When we conducted Outcome-Based Segmentation for Coloplast, we found a segment of wound care nurses whose top unmet needs had nothing to do with speed of healing.


Instead, 10 of their top 15 unmet needs—their desired outcomes—related to “making sure the wound doesn’t get worse.” It turns out that in many wound treatment situations, the patient unwittingly makes the wound worse, and avoiding those complications was a challenge for nurses. Coloplast realized that “preventing complications” was where the puck was going to be.
Coloplast went to market with its new wound care value proposition: “We prevent complications.” Without changing its products or its pricing—simply by focusing its messaging and sales efforts on nurses’ unmet outcomes—Coloplast achieved double-digit growth.

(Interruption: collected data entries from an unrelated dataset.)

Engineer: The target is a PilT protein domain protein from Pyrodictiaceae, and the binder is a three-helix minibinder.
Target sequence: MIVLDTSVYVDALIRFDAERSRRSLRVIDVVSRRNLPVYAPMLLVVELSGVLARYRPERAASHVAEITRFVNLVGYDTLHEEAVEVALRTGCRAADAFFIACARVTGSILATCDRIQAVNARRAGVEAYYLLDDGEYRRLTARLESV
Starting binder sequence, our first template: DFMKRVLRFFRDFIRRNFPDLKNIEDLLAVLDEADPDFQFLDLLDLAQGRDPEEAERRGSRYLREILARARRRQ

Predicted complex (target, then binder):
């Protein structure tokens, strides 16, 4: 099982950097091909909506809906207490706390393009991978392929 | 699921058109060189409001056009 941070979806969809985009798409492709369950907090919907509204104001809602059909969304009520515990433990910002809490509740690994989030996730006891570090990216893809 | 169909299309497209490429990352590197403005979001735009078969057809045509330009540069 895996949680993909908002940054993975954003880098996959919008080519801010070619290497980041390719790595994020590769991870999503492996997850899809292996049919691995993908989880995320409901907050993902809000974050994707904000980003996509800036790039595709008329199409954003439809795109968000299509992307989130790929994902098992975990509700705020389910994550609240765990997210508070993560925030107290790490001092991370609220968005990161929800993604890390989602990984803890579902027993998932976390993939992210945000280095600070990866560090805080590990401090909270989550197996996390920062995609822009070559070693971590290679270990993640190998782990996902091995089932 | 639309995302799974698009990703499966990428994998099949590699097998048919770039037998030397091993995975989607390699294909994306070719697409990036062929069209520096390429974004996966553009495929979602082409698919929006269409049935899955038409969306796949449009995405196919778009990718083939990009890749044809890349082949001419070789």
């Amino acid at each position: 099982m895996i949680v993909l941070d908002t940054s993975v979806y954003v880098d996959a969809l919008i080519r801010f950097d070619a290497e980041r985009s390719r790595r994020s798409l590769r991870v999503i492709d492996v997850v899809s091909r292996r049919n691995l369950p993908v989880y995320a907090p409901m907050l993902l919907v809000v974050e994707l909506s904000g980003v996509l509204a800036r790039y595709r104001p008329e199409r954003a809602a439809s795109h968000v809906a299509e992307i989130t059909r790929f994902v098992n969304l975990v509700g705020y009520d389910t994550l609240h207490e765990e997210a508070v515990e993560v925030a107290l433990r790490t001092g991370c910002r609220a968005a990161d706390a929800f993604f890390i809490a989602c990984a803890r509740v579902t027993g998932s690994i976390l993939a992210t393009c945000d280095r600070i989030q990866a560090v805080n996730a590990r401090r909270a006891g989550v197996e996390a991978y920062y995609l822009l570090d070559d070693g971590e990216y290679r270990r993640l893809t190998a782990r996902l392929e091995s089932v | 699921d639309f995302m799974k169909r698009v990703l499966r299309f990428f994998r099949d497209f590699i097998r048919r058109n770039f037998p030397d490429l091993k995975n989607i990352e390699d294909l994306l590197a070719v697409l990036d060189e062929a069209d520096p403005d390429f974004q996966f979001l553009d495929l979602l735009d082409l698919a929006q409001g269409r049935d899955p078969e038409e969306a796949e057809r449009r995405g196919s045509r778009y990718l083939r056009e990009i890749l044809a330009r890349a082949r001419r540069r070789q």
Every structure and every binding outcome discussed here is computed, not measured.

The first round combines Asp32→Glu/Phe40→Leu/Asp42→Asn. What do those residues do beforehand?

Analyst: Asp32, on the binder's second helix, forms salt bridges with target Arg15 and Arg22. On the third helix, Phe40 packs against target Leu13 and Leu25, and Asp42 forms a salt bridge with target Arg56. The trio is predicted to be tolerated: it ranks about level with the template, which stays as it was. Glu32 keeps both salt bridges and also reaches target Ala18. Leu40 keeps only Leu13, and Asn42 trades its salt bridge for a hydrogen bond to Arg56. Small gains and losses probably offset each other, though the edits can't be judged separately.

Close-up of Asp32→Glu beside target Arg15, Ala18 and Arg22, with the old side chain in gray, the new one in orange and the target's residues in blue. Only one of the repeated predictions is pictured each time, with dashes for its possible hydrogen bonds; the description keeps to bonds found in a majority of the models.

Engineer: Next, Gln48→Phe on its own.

This is not an isolated incident. Our first success repositioning an existing product line was with Cordis Corporation back in 1992. Cordis experienced a 3-point increase in market share by aligning the strengths of its products with the unmet needs of the interventional cardiologist. In 2014, Arm & Hammer’s Animal Nutrition division realigned its value proposition and achieved a 30%- plus increase in year-to-year revenue.